#### EXERCISE OBJECTIVE
Determine how many lines in the following listing include "minibinder". Respond with that number only.

Start of Block

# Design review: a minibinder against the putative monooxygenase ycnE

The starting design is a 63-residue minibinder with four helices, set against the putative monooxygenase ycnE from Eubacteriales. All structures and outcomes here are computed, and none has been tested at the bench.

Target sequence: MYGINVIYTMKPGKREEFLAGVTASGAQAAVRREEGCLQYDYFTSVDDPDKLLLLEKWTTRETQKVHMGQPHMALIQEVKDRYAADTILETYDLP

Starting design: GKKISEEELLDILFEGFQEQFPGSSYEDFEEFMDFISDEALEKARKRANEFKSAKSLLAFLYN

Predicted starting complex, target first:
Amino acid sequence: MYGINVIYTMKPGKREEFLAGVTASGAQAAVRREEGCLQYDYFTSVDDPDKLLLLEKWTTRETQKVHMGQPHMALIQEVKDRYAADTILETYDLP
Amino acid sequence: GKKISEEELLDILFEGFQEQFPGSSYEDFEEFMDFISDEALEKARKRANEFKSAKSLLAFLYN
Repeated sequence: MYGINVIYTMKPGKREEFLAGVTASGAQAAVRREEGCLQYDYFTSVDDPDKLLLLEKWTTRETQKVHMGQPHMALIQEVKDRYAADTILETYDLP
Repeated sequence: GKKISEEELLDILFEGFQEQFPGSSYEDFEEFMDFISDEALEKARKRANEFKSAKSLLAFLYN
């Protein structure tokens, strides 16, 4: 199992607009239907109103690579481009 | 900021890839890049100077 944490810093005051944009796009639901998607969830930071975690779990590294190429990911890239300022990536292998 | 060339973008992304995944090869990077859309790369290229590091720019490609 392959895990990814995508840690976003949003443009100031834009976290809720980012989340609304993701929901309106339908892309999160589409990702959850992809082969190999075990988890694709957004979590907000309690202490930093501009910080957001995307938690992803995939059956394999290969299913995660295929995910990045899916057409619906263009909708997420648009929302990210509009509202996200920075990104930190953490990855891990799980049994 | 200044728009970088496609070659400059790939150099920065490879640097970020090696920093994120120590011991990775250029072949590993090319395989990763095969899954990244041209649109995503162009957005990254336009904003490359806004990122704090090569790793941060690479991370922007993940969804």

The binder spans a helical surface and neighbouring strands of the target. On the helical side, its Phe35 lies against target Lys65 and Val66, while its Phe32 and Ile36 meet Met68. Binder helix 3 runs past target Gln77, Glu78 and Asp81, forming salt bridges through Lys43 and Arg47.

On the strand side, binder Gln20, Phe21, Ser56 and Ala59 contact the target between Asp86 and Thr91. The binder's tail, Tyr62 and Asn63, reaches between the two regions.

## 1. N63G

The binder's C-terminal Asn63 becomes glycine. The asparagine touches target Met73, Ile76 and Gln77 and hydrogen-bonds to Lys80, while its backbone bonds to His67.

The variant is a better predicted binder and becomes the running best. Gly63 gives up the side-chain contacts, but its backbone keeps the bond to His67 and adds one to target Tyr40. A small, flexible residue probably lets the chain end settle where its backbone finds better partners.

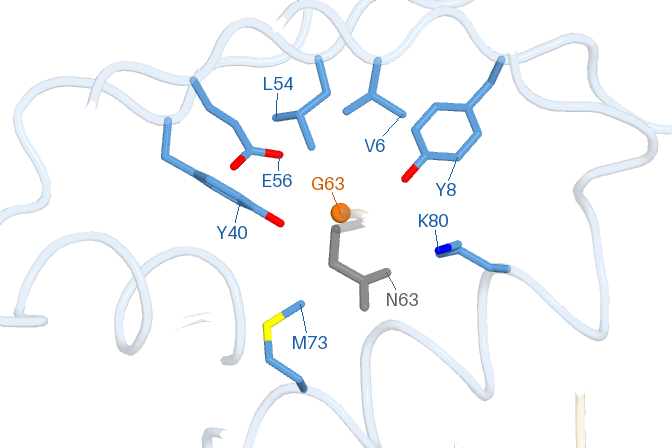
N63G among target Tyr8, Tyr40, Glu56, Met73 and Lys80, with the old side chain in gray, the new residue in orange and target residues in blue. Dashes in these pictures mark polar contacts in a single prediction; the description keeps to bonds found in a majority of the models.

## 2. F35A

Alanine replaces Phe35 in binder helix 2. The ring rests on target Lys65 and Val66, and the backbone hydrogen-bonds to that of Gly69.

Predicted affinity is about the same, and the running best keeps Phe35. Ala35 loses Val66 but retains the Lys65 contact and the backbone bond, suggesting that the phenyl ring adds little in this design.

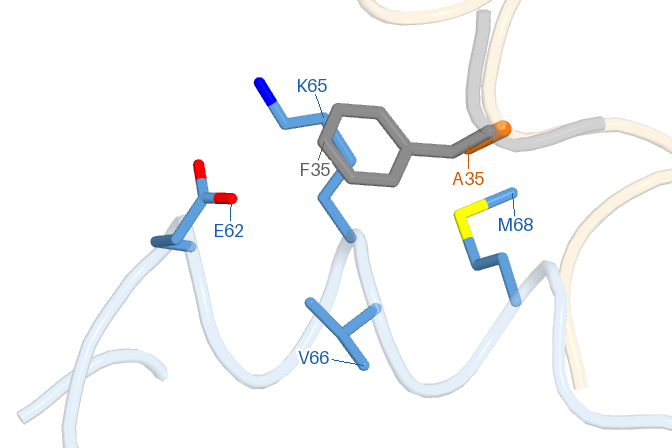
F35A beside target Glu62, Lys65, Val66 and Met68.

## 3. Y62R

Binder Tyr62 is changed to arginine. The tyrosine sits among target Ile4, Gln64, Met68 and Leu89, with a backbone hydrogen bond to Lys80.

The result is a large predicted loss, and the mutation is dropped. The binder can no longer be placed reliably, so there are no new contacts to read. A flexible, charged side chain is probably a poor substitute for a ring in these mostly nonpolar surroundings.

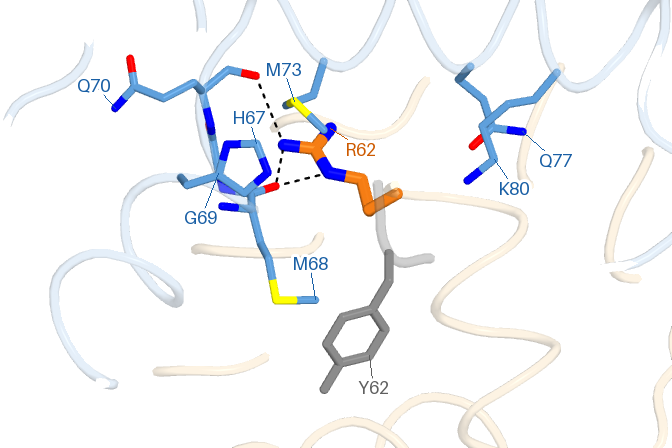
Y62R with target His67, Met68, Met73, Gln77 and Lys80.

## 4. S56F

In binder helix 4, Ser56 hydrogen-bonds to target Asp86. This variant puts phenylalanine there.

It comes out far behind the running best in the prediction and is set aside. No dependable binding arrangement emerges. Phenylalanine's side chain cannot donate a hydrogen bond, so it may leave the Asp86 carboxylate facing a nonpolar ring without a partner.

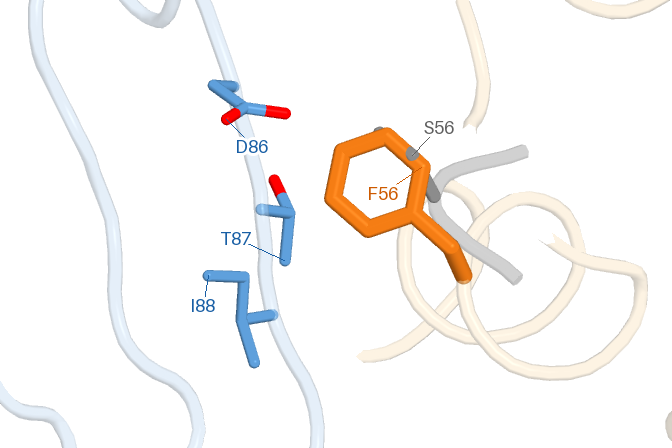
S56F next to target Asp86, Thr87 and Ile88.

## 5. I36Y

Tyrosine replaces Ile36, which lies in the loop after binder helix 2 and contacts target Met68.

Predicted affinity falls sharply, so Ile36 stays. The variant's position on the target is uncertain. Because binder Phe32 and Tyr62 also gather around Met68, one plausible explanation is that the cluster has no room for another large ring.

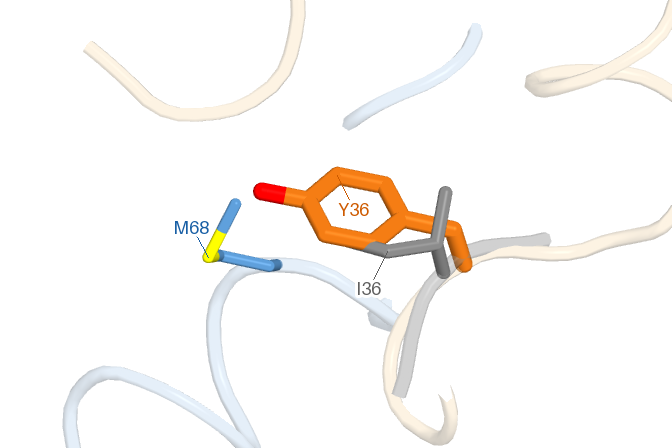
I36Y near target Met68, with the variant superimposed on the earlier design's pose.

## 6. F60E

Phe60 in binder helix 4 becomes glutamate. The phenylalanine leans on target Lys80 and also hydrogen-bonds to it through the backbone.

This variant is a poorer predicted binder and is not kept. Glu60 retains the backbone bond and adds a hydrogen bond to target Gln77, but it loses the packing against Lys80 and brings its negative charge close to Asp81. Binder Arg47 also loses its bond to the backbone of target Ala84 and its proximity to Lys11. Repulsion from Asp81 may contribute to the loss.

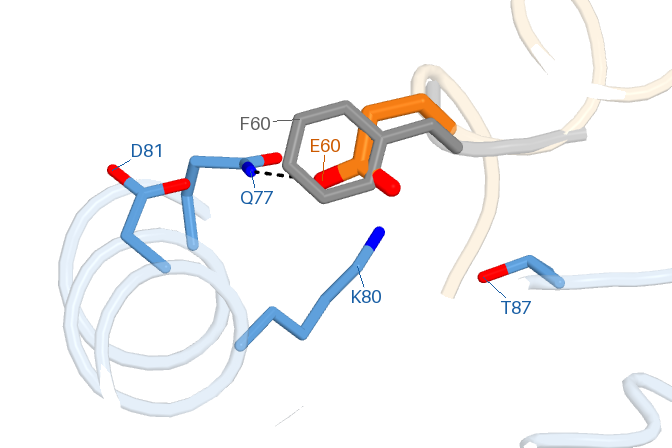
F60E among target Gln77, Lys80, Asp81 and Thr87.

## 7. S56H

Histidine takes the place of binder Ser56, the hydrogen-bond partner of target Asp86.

End of Block

#### RESULT FOR THIS EXERCISE
2